The Michael J. Fox Foundation has funded a number of research proposals involving public companies, including ACADIA Pharmaceuticals. Alnylam Pharmaceuticals received funding from the foundation in 2007 for a study with the University of British Columbia in developing RNA-based therapies that would interfere with protein production and disease pathology. The four-year study completed last year, but as of yet there have been no potential therapies that have emerged.

The foundation also helped to fund an Amylin Pharmaceuticals proposal in 2009. Amylin's Byetta therapy, used for the treatment of type 2 diabetes, was also found to modify the progression of Parkinson's disease.
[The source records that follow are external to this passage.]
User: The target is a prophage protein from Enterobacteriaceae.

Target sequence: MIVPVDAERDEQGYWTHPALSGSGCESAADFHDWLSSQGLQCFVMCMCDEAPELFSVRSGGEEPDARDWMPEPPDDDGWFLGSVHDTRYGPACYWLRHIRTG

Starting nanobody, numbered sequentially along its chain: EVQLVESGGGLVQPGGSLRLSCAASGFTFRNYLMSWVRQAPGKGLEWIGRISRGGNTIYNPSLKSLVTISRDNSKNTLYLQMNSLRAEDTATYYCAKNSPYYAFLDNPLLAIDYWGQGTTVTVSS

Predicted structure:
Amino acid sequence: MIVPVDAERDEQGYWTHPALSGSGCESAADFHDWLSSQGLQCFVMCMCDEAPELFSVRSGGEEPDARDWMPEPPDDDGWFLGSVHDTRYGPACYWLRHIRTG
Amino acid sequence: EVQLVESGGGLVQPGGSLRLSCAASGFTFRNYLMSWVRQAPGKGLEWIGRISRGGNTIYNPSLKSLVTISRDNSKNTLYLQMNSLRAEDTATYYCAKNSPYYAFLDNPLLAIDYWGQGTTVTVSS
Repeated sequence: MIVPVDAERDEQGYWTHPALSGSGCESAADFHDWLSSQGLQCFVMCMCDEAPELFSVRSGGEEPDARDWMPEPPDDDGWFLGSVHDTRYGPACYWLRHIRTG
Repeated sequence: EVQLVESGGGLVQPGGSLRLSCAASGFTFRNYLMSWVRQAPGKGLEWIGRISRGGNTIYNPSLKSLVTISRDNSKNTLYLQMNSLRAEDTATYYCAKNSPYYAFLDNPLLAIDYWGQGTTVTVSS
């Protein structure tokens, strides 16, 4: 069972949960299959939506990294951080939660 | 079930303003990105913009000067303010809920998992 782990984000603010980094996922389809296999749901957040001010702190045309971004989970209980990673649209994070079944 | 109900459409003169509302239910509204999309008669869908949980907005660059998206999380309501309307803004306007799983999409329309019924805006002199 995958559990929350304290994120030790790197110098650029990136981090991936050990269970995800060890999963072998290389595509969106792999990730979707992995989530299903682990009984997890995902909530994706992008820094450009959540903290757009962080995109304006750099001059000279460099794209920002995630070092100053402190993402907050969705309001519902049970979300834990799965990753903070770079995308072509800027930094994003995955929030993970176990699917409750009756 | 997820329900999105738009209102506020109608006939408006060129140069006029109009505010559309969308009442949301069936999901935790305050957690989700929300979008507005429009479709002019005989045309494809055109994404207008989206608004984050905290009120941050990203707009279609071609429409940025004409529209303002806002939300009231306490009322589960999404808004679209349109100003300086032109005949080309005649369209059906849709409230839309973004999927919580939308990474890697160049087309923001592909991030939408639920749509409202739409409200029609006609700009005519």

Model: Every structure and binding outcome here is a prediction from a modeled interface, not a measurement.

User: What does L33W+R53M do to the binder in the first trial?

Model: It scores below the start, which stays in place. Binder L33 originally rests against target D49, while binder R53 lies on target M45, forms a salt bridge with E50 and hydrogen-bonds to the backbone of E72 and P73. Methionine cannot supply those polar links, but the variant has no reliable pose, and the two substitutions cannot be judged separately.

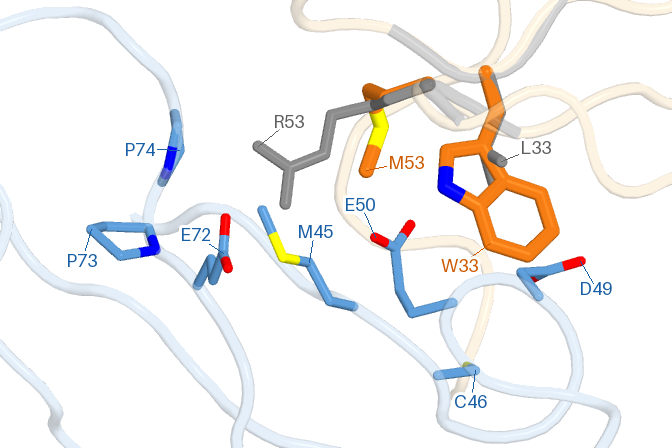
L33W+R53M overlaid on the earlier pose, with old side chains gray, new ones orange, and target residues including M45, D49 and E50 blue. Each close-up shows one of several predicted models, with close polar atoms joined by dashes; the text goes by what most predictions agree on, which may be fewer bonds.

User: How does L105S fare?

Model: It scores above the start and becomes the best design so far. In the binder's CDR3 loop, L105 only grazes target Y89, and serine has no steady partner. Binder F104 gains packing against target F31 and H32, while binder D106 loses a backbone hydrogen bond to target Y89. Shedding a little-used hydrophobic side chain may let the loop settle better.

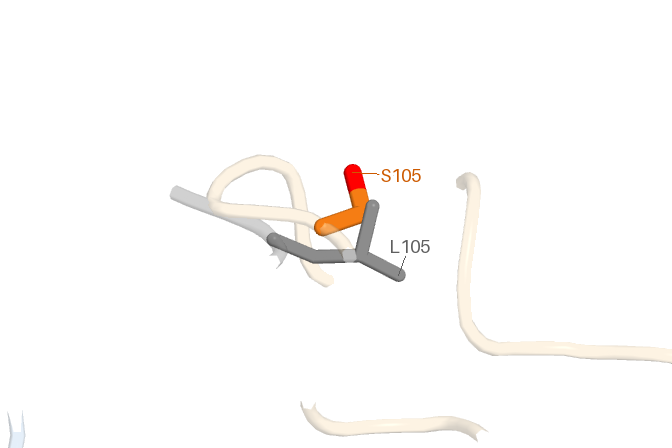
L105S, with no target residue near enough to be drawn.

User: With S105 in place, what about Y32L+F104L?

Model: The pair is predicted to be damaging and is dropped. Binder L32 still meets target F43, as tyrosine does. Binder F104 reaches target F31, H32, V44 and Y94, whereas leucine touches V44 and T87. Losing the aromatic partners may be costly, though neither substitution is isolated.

Research is still ongoing, although motor and cognitive improvements were reported with treatment. Amylin Pharmaceuticals was jointly acquired by Bristol-Myers Squibb and AstraZeneca in 2012. Although Bristol-Myers Squibb recently announced that it was shifting its research focus to deal almost exclusively to cancer therapies, and is likely dropping its neuroscience program, which has two Alzheimer's therapies currently in phase 1.

Going "off label"
Current "off label" management options for psychosis include Abilify, a drug by Otsuka America Pharmaceutical. Abilify is an antidepressant that can be used to manage psychosis, although results can be mixed and may even worsen the symptoms of the disease. Zonegran, by Eisai, improved motor functions in a clinical study run in Japan; the mechanism of its effects have not yet been deduced, however. Forest Laboratories' Namenda offered improved cognitive ability to Parkinson's disease sufferers against a placebo treatment, although secondary benefits were not reached. Body builder favorite Creatine was also suggested as a management option, although the National Institutes of Health recently stopped a study testing this because it did not offer benefits for people with Parkinson's disease. Unfortunately, none of the aforementioned therapies have FDA approval for Parkinson's disease treatment.
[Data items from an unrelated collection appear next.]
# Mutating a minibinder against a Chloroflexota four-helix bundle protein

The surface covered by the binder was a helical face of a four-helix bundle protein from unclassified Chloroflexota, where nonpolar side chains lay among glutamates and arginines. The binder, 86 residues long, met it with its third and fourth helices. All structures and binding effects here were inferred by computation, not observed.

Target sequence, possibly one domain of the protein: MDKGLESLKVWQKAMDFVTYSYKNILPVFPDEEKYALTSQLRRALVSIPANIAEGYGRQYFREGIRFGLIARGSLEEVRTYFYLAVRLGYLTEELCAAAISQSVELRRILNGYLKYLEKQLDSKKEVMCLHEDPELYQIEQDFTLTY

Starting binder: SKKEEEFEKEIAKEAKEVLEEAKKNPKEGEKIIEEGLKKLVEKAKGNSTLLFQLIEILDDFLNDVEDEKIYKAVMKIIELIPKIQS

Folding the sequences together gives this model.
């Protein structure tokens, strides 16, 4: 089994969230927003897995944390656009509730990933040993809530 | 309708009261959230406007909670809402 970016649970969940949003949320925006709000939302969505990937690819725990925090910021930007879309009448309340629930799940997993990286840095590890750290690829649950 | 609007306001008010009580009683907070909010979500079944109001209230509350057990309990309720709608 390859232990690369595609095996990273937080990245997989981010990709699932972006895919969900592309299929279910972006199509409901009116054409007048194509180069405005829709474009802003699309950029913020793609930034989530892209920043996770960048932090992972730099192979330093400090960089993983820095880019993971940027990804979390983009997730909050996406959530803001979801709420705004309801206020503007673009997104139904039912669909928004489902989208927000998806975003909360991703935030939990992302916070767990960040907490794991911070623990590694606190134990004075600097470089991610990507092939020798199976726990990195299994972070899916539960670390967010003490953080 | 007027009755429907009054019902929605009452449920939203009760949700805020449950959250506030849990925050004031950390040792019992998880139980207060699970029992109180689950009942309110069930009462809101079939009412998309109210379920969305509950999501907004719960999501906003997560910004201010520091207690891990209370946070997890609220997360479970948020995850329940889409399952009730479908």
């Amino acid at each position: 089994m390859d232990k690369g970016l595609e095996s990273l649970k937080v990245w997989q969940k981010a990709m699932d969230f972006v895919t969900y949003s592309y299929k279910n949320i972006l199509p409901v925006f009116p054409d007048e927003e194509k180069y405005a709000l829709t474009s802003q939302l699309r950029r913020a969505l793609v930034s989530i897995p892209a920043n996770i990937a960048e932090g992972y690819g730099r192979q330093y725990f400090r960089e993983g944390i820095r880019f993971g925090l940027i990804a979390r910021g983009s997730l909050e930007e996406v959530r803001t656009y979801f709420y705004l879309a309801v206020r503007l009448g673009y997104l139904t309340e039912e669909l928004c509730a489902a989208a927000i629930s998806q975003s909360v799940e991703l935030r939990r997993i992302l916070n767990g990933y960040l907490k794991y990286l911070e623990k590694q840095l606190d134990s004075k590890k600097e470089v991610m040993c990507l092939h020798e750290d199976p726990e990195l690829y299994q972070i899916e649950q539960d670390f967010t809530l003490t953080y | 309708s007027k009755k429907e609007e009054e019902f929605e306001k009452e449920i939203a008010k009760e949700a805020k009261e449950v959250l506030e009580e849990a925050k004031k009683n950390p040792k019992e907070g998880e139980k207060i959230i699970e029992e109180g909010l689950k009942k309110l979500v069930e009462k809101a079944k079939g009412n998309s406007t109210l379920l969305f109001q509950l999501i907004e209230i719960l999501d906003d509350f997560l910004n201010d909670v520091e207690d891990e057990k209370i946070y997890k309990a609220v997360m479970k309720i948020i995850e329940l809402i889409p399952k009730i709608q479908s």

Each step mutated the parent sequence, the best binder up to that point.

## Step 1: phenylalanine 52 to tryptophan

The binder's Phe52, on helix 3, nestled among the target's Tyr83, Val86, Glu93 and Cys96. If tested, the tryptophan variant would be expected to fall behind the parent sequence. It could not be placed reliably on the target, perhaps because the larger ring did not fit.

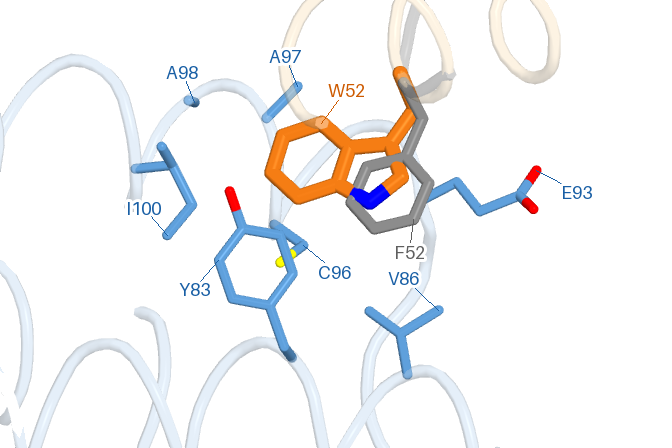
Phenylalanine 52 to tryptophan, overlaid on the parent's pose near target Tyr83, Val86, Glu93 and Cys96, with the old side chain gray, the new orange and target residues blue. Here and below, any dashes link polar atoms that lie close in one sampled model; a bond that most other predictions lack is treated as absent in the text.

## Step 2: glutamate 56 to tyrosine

The recent clinical study published in the Lancet offered a significant boost toward ACADIA Pharmaceutical's NDA application for pimavanserin. CEO Uli Hacksell noted the "excellent progess" that has been made toward the application process. The drug was reported to have a small adverse effect on heartbeat, causing a "7 to 9 millisecond" increase in the time for ventricular depolarization and repolarization; in a healthy adult male, this typically takes less than 430 milliseconds to complete. If this polarization event pushes above 450 milliseconds, serious health risks and possible death can occur. However, the company was keen to emphasize that the FDA was aware of the safety profile of the drug and did not dissuade it from making an NDA application.

The company is also expecting the information gathered in the NDA application for the FDA to be sufficient for a European drug application, although Hackell admitted "that Europe is still an unknown before we have tested it."

Applying a pharmaceutical industry average P/E of 16 to Acadia Pharmaceuticals translates to an EPS of around $1.55 a share at current prices, or nearly $140 million a year in net income. Applying a 3 times multiple of net income to revenue, as found with AstraZeneca or Eli Lilly, would equate to an annual revenue of just $420 million. On the basis of this evaluation, ACADIA Pharmaceutical is currently priced at about half its potential value if pimavanserin turned into a $1 billion per year treatment.

The company has the reserves to see it through pimavanserin approval. It has $196 million in cash and used about $10 million in its third quarter; of this, $7.3 million was spent on R&D. This company's stock is one worth watching.